Set down each line of the material that follows exactly, and leave its pictures out.

######

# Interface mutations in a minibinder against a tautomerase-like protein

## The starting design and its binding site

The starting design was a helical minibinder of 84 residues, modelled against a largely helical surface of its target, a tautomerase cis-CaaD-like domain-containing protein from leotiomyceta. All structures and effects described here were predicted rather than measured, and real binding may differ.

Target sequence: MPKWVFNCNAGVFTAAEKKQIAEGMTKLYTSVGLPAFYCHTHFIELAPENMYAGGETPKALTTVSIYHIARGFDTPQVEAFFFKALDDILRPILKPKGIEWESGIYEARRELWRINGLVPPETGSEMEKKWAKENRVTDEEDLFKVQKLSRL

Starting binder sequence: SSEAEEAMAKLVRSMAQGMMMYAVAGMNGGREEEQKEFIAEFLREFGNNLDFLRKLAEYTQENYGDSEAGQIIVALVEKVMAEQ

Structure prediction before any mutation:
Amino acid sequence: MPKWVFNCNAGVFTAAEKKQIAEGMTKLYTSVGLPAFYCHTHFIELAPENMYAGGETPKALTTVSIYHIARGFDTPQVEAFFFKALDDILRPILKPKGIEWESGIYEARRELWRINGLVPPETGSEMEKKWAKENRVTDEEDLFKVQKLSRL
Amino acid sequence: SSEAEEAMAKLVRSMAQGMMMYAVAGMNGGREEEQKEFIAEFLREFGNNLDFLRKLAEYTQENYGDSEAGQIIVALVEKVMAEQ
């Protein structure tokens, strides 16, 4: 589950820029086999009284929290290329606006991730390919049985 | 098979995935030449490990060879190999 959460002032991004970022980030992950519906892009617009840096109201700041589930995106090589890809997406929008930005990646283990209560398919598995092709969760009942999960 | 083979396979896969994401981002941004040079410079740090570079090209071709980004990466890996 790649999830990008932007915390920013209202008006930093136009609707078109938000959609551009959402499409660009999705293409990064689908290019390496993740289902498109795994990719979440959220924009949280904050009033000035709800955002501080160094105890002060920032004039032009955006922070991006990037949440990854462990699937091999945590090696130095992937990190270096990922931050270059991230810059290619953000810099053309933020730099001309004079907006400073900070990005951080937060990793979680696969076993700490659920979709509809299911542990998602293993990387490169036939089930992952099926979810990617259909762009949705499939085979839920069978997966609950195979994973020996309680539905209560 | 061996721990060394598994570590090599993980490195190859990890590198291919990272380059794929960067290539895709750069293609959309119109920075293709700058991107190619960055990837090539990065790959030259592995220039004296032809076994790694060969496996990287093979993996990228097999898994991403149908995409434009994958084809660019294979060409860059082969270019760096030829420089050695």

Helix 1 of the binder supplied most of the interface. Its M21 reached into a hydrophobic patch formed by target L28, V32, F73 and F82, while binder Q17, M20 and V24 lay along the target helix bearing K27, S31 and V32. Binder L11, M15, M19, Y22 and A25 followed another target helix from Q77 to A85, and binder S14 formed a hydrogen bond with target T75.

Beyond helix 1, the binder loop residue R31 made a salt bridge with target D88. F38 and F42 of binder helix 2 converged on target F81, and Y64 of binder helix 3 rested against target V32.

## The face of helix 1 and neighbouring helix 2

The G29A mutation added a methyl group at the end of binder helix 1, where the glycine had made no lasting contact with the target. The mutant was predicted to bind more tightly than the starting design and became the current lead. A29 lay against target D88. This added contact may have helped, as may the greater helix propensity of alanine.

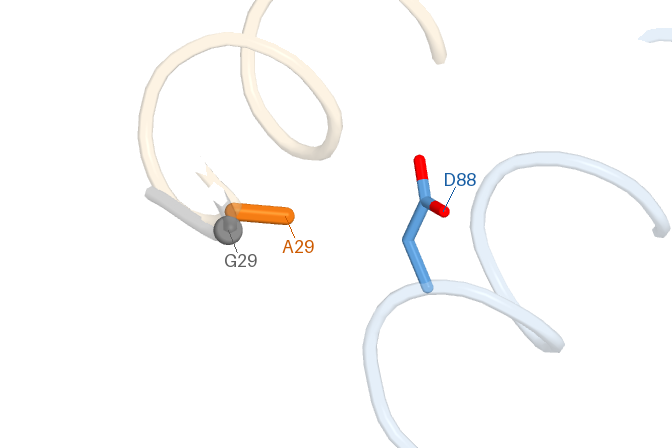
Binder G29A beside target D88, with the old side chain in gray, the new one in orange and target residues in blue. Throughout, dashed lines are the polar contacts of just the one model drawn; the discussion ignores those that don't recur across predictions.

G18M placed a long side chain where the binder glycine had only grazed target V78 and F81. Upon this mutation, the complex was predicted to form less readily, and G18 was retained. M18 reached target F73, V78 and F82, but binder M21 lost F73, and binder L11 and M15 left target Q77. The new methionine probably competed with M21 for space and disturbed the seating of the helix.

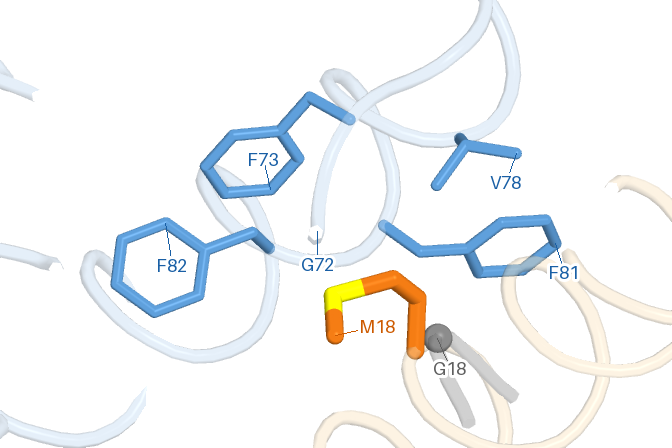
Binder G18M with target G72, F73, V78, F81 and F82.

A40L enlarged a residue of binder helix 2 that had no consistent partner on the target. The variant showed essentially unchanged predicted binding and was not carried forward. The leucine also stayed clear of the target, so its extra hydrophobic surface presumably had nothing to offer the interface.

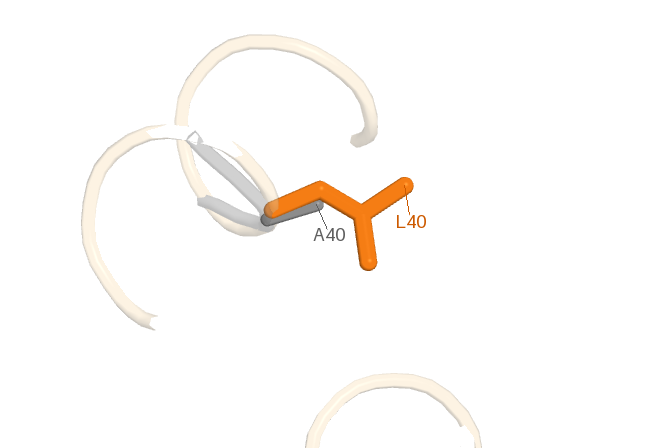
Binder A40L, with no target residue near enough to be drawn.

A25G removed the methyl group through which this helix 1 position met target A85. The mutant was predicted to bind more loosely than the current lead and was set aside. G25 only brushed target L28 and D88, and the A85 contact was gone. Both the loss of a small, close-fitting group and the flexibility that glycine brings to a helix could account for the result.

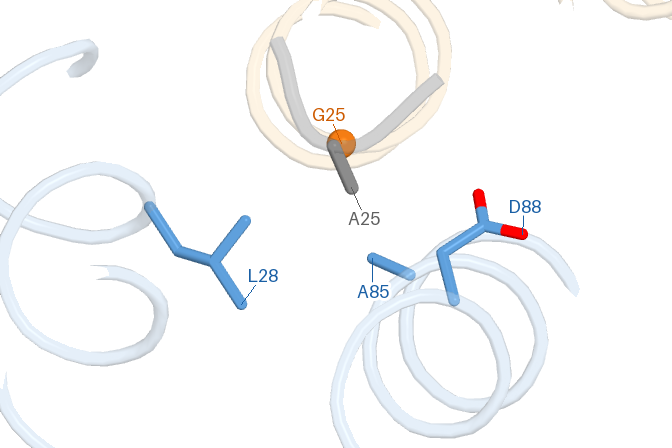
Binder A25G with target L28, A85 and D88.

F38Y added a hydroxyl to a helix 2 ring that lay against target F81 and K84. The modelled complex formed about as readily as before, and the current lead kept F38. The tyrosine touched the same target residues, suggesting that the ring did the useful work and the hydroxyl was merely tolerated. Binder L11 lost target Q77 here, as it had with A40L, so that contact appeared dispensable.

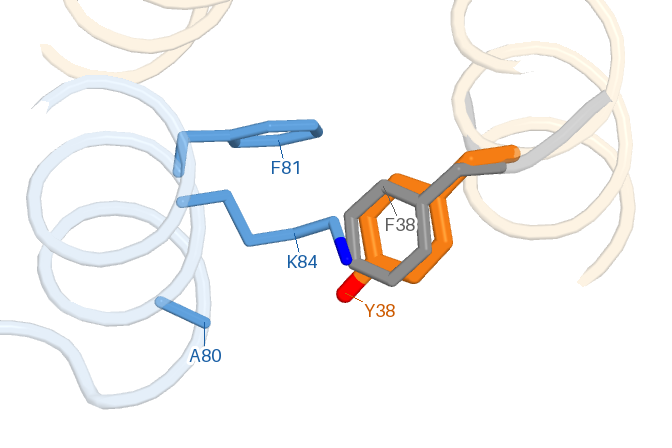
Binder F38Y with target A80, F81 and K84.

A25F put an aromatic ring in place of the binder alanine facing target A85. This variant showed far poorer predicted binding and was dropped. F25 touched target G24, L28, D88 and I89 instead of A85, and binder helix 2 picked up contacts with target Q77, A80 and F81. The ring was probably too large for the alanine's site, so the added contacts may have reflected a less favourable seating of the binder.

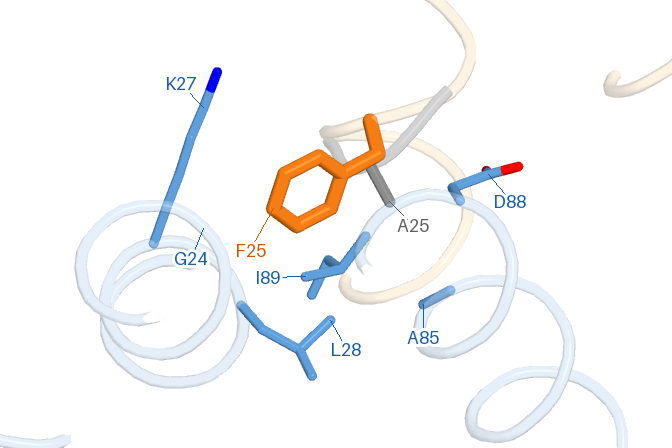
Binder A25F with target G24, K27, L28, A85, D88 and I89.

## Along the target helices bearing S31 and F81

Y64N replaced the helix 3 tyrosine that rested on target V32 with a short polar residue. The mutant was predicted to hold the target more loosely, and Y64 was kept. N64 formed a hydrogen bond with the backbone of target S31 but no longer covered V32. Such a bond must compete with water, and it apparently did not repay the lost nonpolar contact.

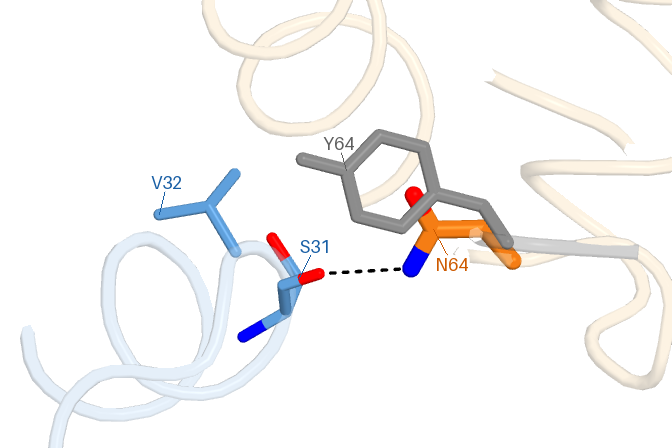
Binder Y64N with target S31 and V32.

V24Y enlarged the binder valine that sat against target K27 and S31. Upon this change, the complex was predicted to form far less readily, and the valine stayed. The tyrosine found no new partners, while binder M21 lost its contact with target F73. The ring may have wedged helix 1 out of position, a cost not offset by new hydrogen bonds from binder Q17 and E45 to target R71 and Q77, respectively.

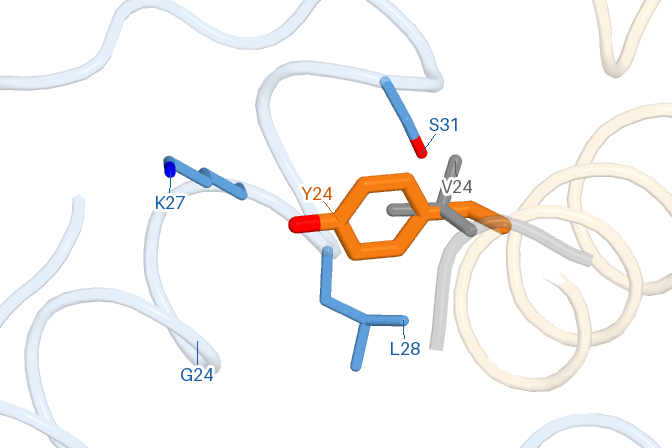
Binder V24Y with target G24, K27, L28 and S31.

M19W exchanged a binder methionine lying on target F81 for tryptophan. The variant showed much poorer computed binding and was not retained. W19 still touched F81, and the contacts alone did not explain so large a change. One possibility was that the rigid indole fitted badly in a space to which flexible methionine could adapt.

######

Response to this exercise =>
# Interface mutations in a minibinder against a tautomerase-like protein

## The starting design and its binding site

The starting design was a helical minibinder of 84 residues, modelled against a largely helical surface of its target, a tautomerase cis-CaaD-like domain-containing protein from leotiomyceta. All structures and effects described here were predicted rather than measured, and real binding may differ.

Target sequence: MPKWVFNCNAGVFTAAEKKQIAEGMTKLYTSVGLPAFYCHTHFIELAPENMYAGGETPKALTTVSIYHIARGFDTPQVEAFFFKALDDILRPILKPKGIEWESGIYEARRELWRINGLVPPETGSEMEKKWAKENRVTDEEDLFKVQKLSRL

Starting binder sequence: SSEAEEAMAKLVRSMAQGMMMYAVAGMNGGREEEQKEFIAEFLREFGNNLDFLRKLAEYTQENYGDSEAGQIIVALVEKVMAEQ

Structure prediction before any mutation:
Amino acid sequence: MPKWVFNCNAGVFTAAEKKQIAEGMTKLYTSVGLPAFYCHTHFIELAPENMYAGGETPKALTTVSIYHIARGFDTPQVEAFFFKALDDILRPILKPKGIEWESGIYEARRELWRINGLVPPETGSEMEKKWAKENRVTDEEDLFKVQKLSRL
Amino acid sequence: SSEAEEAMAKLVRSMAQGMMMYAVAGMNGGREEEQKEFIAEFLREFGNNLDFLRKLAEYTQENYGDSEAGQIIVALVEKVMAEQ
């Protein structure tokens, strides 16, 4: 589950820029086999009284929290290329606006991730390919049985 | 098979995935030449490990060879190999 959460002032991004970022980030992950519906892009617009840096109201700041589930995106090589890809997406929008930005990646283990209560398919598995092709969760009942999960 | 083979396979896969994401981002941004040079410079740090570079090209071709980004990466890996 790649999830990008932007915390920013209202008006930093136009609707078109938000959609551009959402499409660009999705293409990064689908290019390496993740289902498109795994990719979440959220924009949280904050009033000035709800955002501080160094105890002060920032004039032009955006922070991006990037949440990854462990699937091999945590090696130095992937990190270096990922931050270059991230810059290619953000810099053309933020730099001309004079907006400073900070990005951080937060990793979680696969076993700490659920979709509809299911542990998602293993990387490169036939089930992952099926979810990617259909762009949705499939085979839920069978997966609950195979994973020996309680539905209560 | 061996721990060394598994570590090599993980490195190859990890590198291919990272380059794929960067290539895709750069293609959309119109920075293709700058991107190619960055990837090539990065790959030259592995220039004296032809076994790694060969496996990287093979993996990228097999898994991403149908995409434009994958084809660019294979060409860059082969270019760096030829420089050695």

Helix 1 of the binder supplied most of the interface. Its M21 reached into a hydrophobic patch formed by target L28, V32, F73 and F82, while binder Q17, M20 and V24 lay along the target helix bearing K27, S31 and V32. Binder L11, M15, M19, Y22 and A25 followed another target helix from Q77 to A85, and binder S14 formed a hydrogen bond with target T75.

Beyond helix 1, the binder loop residue R31 made a salt bridge with target D88. F38 and F42 of binder helix 2 converged on target F81, and Y64 of binder helix 3 rested against target V32.

## The face of helix 1 and neighbouring helix 2

The G29A mutation added a methyl group at the end of binder helix 1, where the glycine had made no lasting contact with the target. The mutant was predicted to bind more tightly than the starting design and became the current lead. A29 lay against target D88. This added contact may have helped, as may the greater helix propensity of alanine.

Binder G29A beside target D88, with the old side chain in gray, the new one in orange and target residues in blue. Throughout, dashed lines are the polar contacts of just the one model drawn; the discussion ignores those that don't recur across predictions.

G18M placed a long side chain where the binder glycine had only grazed target V78 and F81. Upon this mutation, the complex was predicted to form less readily, and G18 was retained. M18 reached target F73, V78 and F82, but binder M21 lost F73, and binder L11 and M15 left target Q77. The new methionine probably competed with M21 for space and disturbed the seating of the helix.

Binder G18M with target G72, F73, V78, F81 and F82.

A40L enlarged a residue of binder helix 2 that had no consistent partner on the target. The variant showed essentially unchanged predicted binding and was not carried forward. The leucine also stayed clear of the target, so its extra hydrophobic surface presumably had nothing to offer the interface.

Binder A40L, with no target residue near enough to be drawn.

A25G removed the methyl group through which this helix 1 position met target A85. The mutant was predicted to bind more loosely than the current lead and was set aside. G25 only brushed target L28 and D88, and the A85 contact was gone. Both the loss of a small, close-fitting group and the flexibility that glycine brings to a helix could account for the result.

Binder A25G with target L28, A85 and D88.

F38Y added a hydroxyl to a helix 2 ring that lay against target F81 and K84. The modelled complex formed about as readily as before, and the current lead kept F38. The tyrosine touched the same target residues, suggesting that the ring did the useful work and the hydroxyl was merely tolerated. Binder L11 lost target Q77 here, as it had with A40L, so that contact appeared dispensable.

Binder F38Y with target A80, F81 and K84.

A25F put an aromatic ring in place of the binder alanine facing target A85. This variant showed far poorer predicted binding and was dropped. F25 touched target G24, L28, D88 and I89 instead of A85, and binder helix 2 picked up contacts with target Q77, A80 and F81. The ring was probably too large for the alanine's site, so the added contacts may have reflected a less favourable seating of the binder.

Binder A25F with target G24, K27, L28, A85, D88 and I89.

## Along the target helices bearing S31 and F81

Y64N replaced the helix 3 tyrosine that rested on target V32 with a short polar residue. The mutant was predicted to hold the target more loosely, and Y64 was kept. N64 formed a hydrogen bond with the backbone of target S31 but no longer covered V32. Such a bond must compete with water, and it apparently did not repay the lost nonpolar contact.

Binder Y64N with target S31 and V32.

V24Y enlarged the binder valine that sat against target K27 and S31. Upon this change, the complex was predicted to form far less readily, and the valine stayed. The tyrosine found no new partners, while binder M21 lost its contact with target F73. The ring may have wedged helix 1 out of position, a cost not offset by new hydrogen bonds from binder Q17 and E45 to target R71 and Q77, respectively.

Binder V24Y with target G24, K27, L28 and S31.

M19W exchanged a binder methionine lying on target F81 for tryptophan. The variant showed much poorer computed binding and was not retained. W19 still touched F81, and the contacts alone did not explain so large a change. One possibility was that the rigid indole fitted badly in a space to which flexible methionine could adapt.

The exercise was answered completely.